#### [Input records]
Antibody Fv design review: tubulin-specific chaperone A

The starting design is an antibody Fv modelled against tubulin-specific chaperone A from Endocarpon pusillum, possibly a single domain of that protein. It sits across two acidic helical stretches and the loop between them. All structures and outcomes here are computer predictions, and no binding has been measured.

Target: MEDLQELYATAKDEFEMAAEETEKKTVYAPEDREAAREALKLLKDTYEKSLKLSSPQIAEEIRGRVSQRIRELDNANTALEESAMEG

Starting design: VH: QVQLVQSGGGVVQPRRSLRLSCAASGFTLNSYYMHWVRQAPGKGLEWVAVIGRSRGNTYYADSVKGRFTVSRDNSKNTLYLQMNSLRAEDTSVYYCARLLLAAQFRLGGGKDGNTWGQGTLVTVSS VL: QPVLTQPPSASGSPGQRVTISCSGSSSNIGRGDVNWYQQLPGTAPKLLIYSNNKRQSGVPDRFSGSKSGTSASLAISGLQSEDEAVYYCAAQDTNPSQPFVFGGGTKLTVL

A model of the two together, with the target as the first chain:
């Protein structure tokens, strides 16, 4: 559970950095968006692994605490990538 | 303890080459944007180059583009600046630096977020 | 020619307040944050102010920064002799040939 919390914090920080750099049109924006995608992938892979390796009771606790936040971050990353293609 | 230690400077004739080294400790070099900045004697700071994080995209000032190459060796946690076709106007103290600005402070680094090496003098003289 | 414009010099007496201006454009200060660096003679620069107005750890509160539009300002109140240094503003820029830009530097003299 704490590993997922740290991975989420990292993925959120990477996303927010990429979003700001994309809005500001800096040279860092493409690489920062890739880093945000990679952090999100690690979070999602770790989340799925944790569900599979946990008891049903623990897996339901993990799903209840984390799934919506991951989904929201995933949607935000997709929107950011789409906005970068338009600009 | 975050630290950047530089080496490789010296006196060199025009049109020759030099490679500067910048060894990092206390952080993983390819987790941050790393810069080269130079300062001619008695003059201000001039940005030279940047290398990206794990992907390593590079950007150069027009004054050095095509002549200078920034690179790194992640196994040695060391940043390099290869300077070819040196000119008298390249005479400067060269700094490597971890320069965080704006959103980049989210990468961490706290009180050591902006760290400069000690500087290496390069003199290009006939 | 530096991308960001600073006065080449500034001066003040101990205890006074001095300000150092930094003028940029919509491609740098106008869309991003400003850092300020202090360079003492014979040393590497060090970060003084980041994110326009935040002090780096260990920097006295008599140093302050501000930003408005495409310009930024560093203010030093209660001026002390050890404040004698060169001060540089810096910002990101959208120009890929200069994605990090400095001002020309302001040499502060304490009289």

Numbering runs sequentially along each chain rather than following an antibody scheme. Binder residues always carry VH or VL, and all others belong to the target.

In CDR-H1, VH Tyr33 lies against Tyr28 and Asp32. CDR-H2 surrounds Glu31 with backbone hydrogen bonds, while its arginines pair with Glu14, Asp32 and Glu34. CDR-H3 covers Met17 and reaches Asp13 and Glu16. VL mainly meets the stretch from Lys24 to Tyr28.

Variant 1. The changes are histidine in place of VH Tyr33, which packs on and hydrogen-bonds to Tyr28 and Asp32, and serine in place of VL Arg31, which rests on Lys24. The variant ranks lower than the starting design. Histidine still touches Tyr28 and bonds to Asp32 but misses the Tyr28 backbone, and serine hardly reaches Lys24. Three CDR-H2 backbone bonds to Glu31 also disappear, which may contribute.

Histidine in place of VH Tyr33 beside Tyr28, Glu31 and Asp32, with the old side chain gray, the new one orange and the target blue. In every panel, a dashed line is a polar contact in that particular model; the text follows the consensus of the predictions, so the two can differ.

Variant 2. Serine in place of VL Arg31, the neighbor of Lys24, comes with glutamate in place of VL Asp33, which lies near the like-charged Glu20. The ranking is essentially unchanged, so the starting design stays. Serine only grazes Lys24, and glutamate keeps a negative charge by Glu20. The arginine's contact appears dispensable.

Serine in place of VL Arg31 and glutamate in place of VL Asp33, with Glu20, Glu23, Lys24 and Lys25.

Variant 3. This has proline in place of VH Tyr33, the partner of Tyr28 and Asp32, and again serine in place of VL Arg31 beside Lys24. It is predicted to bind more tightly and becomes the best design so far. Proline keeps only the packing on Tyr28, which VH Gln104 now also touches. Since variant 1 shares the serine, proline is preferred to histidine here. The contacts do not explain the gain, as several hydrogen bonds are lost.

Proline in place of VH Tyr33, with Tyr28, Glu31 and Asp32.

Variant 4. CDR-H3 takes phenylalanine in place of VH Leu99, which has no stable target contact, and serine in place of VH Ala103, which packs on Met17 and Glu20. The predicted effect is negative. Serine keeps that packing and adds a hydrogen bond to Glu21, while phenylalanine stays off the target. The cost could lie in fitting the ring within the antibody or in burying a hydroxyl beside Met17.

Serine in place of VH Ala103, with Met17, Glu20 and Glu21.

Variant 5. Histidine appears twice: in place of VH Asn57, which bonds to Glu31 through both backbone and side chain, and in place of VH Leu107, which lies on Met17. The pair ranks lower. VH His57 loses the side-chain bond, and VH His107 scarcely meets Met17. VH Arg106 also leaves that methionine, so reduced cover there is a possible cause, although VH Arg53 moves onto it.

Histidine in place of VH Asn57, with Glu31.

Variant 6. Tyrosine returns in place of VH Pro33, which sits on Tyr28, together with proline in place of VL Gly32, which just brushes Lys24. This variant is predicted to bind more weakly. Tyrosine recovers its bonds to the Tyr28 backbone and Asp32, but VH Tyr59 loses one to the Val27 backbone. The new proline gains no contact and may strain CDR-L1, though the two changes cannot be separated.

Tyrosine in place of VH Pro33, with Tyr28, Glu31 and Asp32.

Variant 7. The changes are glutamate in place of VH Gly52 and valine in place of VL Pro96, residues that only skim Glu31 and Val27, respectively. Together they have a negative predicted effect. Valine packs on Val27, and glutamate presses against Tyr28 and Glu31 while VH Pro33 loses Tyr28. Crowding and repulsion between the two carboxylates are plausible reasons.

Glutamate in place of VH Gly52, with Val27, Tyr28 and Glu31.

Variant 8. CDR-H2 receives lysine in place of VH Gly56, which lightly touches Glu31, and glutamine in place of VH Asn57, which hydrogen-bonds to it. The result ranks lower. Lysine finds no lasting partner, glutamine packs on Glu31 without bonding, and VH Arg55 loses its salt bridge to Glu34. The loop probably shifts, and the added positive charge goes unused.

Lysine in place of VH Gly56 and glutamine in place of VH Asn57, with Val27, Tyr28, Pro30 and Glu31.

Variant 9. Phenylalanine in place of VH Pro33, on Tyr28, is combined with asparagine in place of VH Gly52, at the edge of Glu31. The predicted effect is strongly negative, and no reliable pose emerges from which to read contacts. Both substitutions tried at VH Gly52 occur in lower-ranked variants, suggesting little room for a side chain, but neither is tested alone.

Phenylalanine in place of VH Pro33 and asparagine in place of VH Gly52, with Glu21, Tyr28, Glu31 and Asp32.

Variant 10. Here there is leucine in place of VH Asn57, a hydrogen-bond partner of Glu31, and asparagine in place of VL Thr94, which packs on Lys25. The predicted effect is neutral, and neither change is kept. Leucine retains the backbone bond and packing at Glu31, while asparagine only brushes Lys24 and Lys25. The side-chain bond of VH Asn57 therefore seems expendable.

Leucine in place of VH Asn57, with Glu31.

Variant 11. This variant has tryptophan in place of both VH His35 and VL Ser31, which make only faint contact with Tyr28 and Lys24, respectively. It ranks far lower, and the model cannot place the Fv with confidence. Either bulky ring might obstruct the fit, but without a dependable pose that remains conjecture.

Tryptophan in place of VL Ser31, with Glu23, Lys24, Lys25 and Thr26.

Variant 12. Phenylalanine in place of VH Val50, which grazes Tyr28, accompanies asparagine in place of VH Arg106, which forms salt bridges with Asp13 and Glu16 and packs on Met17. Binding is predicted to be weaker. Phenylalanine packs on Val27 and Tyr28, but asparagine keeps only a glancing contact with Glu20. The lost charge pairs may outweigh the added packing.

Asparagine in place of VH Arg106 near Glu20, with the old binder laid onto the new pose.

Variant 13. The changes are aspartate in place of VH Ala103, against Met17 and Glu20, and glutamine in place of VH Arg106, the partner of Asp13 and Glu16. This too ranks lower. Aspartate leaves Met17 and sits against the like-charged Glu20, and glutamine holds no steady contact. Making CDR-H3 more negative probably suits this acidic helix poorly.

#### [Your instructions]
The lines above that include "also" should each be listed.

#### [Solution for this problem]
Variant 1. The changes are histidine in place of VH Tyr33, which packs on and hydrogen-bonds to Tyr28 and Asp32, and serine in place of VL Arg31, which rests on Lys24. The variant ranks lower than the starting design. Histidine still touches Tyr28 and bonds to Asp32 but misses the Tyr28 backbone, and serine hardly reaches Lys24. Three CDR-H2 backbone bonds to Glu31 also disappear, which may contribute.
Variant 3. This has proline in place of VH Tyr33, the partner of Tyr28 and Asp32, and again serine in place of VL Arg31 beside Lys24. It is predicted to bind more tightly and becomes the best design so far. Proline keeps only the packing on Tyr28, which VH Gln104 now also touches. Since variant 1 shares the serine, proline is preferred to histidine here. The contacts do not explain the gain, as several hydrogen bonds are lost.
Variant 5. Histidine appears twice: in place of VH Asn57, which bonds to Glu31 through both backbone and side chain, and in place of VH Leu107, which lies on Met17. The pair ranks lower. VH His57 loses the side-chain bond, and VH His107 scarcely meets Met17. VH Arg106 also leaves that methionine, so reduced cover there is a possible cause, although VH Arg53 moves onto it.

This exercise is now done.